▸ What is expected
Write out exactly the lines of the material below, beginning at the top and ending at the line that contains "The target, a".
+++ Data extract
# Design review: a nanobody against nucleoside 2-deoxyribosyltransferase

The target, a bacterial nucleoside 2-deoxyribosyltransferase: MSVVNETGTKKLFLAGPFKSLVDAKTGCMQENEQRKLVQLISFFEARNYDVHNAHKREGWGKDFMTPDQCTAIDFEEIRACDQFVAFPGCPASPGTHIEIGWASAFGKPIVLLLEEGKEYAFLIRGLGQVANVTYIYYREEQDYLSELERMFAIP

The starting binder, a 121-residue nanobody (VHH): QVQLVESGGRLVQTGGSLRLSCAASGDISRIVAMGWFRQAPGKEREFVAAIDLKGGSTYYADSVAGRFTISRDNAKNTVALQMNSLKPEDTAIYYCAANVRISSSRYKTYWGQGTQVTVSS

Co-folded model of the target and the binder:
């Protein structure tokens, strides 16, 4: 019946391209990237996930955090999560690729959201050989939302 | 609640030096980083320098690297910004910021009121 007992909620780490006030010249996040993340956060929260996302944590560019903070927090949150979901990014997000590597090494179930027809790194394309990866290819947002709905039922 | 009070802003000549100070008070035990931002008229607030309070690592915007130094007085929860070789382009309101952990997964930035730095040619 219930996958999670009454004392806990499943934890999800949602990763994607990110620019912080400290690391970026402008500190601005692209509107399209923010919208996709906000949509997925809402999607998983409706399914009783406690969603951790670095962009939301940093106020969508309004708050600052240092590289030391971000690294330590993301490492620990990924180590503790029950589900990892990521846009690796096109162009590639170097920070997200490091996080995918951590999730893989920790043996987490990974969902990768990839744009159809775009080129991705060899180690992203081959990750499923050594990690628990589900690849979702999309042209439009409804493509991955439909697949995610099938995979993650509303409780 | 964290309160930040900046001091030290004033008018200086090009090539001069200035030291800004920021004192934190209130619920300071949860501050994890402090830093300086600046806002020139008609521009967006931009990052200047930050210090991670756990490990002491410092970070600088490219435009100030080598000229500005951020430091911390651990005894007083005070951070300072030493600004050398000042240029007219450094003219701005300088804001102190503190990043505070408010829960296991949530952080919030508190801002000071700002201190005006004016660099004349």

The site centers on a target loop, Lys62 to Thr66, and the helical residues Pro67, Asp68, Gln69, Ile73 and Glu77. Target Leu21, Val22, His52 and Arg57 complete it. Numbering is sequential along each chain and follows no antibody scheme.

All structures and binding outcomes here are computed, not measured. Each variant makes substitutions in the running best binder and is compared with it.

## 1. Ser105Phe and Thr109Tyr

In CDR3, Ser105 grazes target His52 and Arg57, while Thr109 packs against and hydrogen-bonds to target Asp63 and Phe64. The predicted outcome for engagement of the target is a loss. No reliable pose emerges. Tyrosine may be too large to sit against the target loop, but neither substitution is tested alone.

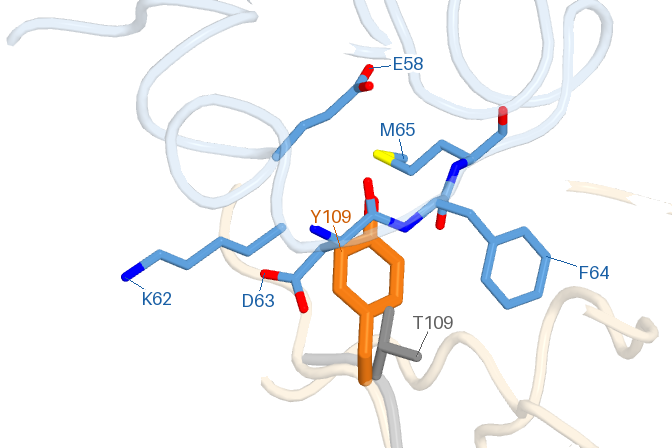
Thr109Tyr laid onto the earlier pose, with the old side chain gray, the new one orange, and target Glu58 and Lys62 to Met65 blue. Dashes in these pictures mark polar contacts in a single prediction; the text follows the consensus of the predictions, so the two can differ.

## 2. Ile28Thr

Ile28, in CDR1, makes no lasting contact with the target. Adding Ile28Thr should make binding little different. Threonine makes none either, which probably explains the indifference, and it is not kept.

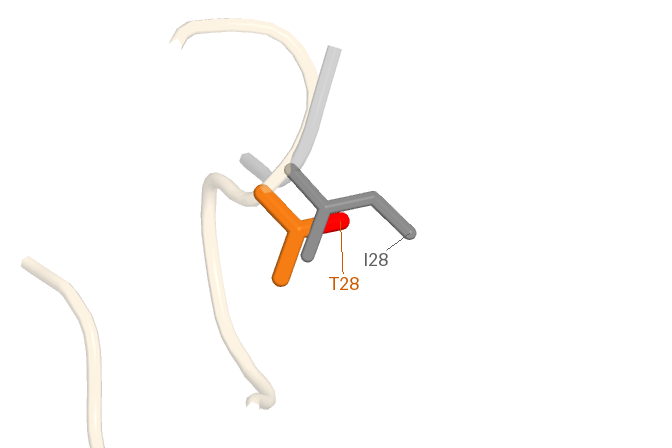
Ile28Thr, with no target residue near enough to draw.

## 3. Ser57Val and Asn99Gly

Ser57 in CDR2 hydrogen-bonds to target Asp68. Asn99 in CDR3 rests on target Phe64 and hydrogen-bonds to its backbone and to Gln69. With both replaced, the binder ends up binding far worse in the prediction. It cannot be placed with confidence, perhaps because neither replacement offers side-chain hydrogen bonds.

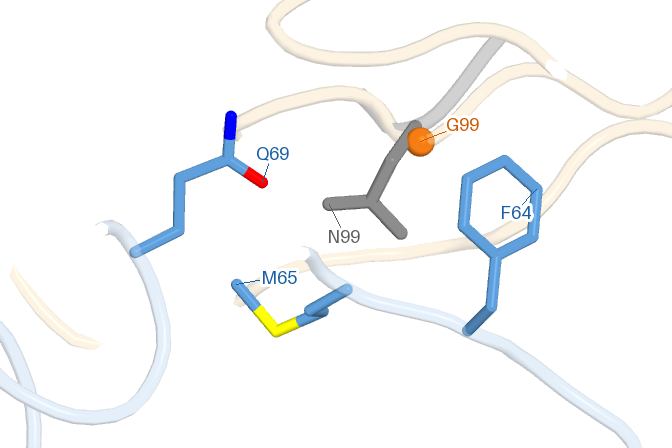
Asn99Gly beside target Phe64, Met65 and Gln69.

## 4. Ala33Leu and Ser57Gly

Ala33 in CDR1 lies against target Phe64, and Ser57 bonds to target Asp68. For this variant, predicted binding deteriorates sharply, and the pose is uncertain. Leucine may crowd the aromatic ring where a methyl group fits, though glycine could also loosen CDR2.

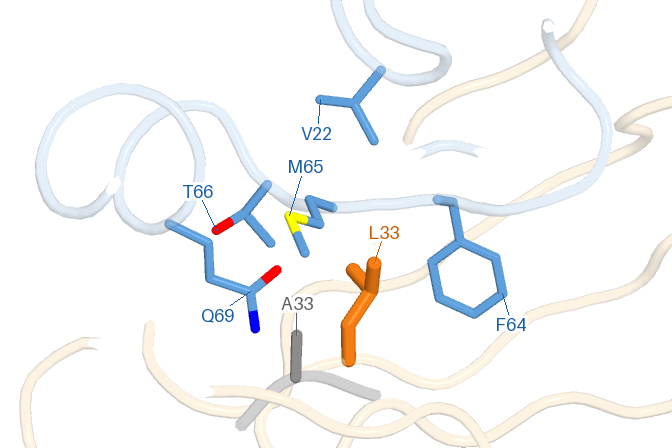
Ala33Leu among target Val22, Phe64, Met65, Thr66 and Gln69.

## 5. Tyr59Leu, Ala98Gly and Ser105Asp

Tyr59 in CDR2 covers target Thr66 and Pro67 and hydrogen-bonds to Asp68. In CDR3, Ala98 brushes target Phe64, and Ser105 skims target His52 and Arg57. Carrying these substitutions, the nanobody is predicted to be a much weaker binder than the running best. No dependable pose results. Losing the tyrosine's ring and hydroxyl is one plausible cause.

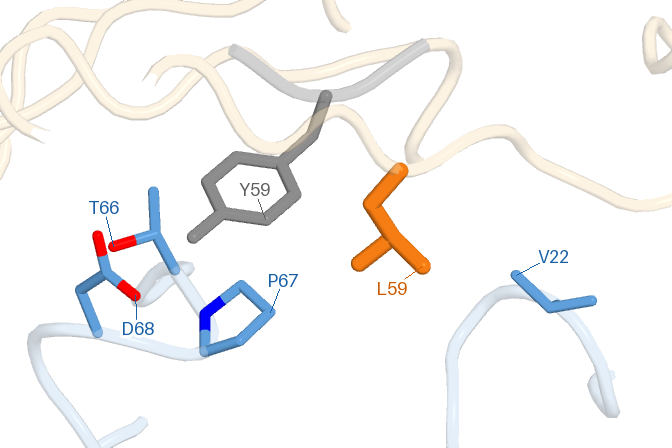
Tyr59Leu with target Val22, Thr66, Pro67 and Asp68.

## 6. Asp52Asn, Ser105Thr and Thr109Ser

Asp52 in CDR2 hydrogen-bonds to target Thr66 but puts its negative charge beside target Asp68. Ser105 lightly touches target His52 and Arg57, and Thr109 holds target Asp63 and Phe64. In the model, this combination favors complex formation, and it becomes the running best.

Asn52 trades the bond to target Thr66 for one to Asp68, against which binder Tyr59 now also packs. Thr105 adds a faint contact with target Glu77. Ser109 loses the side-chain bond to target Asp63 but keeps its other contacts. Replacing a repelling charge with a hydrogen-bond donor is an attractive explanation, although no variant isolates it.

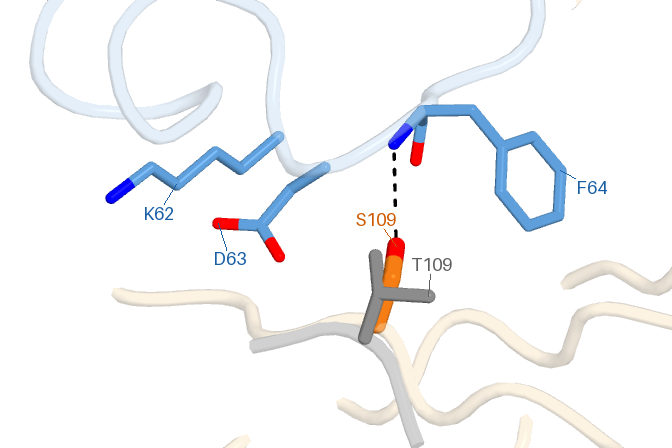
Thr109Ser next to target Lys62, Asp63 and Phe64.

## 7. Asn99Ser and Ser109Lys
++++++
▸ Task output
# Design review: a nanobody against nucleoside 2-deoxyribosyltransferase

The target, a bacterial nucleoside 2-deoxyribosyltransferase: MSVVNETGTKKLFLAGPFKSLVDAKTGCMQENEQRKLVQLISFFEARNYDVHNAHKREGWGKDFMTPDQCTAIDFEEIRACDQFVAFPGCPASPGTHIEIGWASAFGKPIVLLLEEGKEYAFLIRGLGQVANVTYIYYREEQDYLSELERMFAIP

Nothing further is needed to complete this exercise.